Practical considerations in the use of regorafenib in metastatic colorectal cancer
- PMID: 33193826
- PMCID: PMC7607787
- DOI: 10.1177/1758835920956862
Practical considerations in the use of regorafenib in metastatic colorectal cancer
Abstract
Over the past 20 years, management of patients with metastatic colorectal cancer (mCRC) has improved considerably, leading to increased overall survival and more patients eligible for third- or later-line therapy. Currently, two oral therapies are recommended in the third-line treatment of mCRC, regorafenib and trifluridine/tipiracil. Selecting the most appropriate treatment in the third-line setting poses different challenges compared with treatment selection at earlier stages. Therefore, it is important for physicians to understand and differentiate between available treatment options and to communicate the benefits and challenges of these to patients. In this narrative review, practical information on regorafenib is provided to aid physicians in their decision-making and patient communications in daily practice. We discuss the importance of appropriate patient selection and adverse events management through close patient monitoring and dose adjustments to ensure patients stay on treatment for longer and receive as much benefit as possible. We also highlight key physician-patient communication points to facilitate shared decision-making.

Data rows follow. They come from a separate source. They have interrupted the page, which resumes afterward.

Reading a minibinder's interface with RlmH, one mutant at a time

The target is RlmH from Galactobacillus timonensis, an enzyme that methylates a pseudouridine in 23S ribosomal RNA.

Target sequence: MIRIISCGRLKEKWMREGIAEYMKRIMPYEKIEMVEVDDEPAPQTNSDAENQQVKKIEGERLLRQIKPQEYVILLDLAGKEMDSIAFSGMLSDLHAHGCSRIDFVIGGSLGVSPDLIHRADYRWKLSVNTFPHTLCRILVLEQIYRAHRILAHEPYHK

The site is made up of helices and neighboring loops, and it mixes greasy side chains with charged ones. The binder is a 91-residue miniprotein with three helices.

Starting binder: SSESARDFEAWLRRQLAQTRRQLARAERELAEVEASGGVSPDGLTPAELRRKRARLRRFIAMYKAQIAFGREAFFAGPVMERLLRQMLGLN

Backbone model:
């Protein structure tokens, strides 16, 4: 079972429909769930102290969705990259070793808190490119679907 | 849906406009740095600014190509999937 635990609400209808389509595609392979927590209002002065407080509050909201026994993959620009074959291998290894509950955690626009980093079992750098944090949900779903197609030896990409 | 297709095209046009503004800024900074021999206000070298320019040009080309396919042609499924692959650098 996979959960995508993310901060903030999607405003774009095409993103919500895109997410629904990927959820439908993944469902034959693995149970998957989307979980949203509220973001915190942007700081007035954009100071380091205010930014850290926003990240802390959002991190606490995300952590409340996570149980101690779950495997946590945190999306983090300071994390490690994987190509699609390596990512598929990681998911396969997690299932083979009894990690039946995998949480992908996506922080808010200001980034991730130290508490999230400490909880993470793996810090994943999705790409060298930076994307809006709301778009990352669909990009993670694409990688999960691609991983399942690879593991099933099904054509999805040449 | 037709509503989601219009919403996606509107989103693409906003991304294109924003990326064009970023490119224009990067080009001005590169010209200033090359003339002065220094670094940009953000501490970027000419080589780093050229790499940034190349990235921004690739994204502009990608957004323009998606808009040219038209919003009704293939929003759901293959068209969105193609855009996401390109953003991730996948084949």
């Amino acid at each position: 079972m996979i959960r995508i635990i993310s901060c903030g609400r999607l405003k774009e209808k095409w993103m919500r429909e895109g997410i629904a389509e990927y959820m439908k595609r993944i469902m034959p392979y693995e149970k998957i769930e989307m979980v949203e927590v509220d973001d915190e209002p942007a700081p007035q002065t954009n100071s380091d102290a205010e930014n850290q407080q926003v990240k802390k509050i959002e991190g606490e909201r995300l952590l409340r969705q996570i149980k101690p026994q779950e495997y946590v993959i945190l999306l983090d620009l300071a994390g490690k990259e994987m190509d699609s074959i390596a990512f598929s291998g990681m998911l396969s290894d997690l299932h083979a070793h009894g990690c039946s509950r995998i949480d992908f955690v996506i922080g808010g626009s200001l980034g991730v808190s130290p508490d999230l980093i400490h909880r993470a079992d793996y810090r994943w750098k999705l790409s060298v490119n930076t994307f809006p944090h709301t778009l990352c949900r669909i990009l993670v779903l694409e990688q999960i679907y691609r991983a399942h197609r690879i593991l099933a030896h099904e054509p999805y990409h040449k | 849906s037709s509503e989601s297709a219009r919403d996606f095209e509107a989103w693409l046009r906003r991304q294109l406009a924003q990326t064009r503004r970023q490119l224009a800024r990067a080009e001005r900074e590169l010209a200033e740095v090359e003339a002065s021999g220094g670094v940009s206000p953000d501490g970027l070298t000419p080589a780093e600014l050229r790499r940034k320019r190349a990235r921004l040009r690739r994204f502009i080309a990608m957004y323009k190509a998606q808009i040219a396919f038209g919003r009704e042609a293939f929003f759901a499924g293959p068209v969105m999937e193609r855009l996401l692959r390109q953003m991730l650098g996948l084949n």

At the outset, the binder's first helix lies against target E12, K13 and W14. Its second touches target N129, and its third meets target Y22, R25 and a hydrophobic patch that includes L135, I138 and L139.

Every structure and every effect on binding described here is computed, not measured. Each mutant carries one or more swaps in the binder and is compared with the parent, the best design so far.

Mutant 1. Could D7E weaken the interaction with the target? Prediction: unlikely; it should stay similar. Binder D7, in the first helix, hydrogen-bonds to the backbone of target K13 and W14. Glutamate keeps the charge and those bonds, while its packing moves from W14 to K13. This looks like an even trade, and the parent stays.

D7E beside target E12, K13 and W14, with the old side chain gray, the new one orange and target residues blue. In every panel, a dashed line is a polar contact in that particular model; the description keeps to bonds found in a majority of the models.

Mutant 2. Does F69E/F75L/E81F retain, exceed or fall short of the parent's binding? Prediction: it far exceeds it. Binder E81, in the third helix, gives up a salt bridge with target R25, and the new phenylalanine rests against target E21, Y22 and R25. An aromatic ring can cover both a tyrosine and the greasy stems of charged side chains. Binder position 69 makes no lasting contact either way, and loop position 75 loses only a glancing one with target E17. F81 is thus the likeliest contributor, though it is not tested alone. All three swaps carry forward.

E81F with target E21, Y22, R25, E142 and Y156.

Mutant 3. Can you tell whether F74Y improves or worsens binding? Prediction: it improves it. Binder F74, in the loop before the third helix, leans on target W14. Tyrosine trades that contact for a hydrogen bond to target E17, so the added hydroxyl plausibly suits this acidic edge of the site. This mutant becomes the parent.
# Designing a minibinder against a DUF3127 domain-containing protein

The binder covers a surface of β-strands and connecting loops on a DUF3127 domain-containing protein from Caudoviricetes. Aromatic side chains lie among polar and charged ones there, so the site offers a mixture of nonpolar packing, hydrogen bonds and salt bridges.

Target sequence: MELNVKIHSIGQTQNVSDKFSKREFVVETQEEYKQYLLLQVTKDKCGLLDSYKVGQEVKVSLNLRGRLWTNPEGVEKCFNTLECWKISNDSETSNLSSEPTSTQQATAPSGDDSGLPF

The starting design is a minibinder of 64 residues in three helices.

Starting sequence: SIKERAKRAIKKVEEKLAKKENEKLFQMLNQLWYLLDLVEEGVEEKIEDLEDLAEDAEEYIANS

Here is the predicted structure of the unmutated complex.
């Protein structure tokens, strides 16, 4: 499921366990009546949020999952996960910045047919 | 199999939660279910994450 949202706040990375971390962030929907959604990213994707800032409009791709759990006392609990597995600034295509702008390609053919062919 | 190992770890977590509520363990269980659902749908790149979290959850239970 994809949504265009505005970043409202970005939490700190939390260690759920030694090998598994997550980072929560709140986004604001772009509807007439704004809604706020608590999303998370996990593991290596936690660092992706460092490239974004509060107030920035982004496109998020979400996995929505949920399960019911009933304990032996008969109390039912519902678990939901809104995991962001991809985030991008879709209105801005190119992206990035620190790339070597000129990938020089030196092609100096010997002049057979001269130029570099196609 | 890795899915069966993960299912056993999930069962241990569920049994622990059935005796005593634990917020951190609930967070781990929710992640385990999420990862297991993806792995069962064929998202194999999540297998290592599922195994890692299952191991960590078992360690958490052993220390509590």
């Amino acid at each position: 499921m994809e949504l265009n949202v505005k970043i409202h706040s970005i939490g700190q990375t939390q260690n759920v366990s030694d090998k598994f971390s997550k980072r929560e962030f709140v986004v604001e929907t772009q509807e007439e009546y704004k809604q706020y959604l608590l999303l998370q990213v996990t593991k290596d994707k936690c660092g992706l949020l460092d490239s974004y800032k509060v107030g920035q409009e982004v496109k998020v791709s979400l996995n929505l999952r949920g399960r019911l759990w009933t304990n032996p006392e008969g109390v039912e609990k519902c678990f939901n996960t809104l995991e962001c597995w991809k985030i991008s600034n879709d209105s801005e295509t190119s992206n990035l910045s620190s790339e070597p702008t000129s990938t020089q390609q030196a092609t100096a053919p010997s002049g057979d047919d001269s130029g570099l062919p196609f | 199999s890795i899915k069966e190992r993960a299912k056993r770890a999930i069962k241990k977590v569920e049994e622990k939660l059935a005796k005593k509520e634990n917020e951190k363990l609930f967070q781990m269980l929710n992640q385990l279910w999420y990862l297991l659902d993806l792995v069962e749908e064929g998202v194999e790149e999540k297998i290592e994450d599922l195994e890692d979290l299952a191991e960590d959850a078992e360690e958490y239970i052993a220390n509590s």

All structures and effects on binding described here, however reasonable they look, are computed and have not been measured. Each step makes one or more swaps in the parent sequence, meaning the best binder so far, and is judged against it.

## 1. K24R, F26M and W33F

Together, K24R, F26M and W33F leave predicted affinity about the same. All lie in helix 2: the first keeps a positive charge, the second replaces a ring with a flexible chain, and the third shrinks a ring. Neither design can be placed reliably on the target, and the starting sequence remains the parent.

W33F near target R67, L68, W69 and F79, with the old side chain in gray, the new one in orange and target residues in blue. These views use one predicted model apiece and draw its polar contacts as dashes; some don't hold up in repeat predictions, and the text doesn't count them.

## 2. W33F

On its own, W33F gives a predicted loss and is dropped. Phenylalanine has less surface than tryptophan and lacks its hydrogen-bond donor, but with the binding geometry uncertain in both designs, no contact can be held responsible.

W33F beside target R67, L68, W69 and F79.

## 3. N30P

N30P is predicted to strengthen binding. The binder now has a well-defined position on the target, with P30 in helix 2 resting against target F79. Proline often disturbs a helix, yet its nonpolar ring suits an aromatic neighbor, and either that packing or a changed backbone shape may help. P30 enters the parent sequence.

Keywords: adverse events; metastatic colorectal cancer; practical management; regorafenib; third line.
© The Author(s), 2020.
Conflict of interest statement
Conflicts of interest statement: FL has held consulting/advisory roles with Amgen, Bayer, and Sanofi; is a speakers bureau member for Amgen, Bayer, Roche, and Sanofi; has received research funding from Amgen, Bayer, Merck Serono, and Roche; and has received personal fees from Amgen, Merck Serono, and Roche. J-BB has received honoraria from Amgen, AstraZeneca, Bayer, Celgene, Merck Serono, Pierre Fabre, Roche, Sanofi, Servier, and Shire; has held consulting/advisory roles with Amgen, Bayer, Merck Serono, and Servier; and has received personal fees from Amgen, Merck Serono, and Roche. FP has held consulting/advisory roles with Amgen, Bayer, Lilly, Merck Serono, Roche, Sanofi and Servier. HT has received honoraria from Bayer, Chugai Pharma, Lilly Japan, Merck Serono, Taiho Pharmaceutical, Takeda, and Yakult Honsha, and has received research funding from Boehringer Ingelheim, MSD Oncology, Otsuka, and Takeda; SY has received honoraria from Bayer Yakuhin, Bristol-Myers Squibb Japan, Chugai Pharma, Lilly Japan, Merck Serono, Ono Pharmaceutical, Sanofi, Taiho Pharmaceutical, Takeda, and Yakult Honsha. TB-S has held consulting/advisory roles with Amgen, AstraZeneca, Bayer, Boehringer Ingelheim, Bristol-Myers Squibb, Celgene, Genentech/Roche, Glenmark, Ipsen, Lilly, Merrimack, National Comprehensive Cancer Network, and Regeneron and Research to Practice (a Multi-tumor Regional Symposia series); has received research funding from National Comprehensive Cancer Network, National Cancer Institute, and Oncolytics; has provided expert testimony for Helsinn Therapeutics; and holds other relationships with ARMO BioSciences, Exelixis, Merck, Polaris, and SillaJen. LA, F-CK, TM, R-HX, TW and SZ have no conflicts of interest to declare.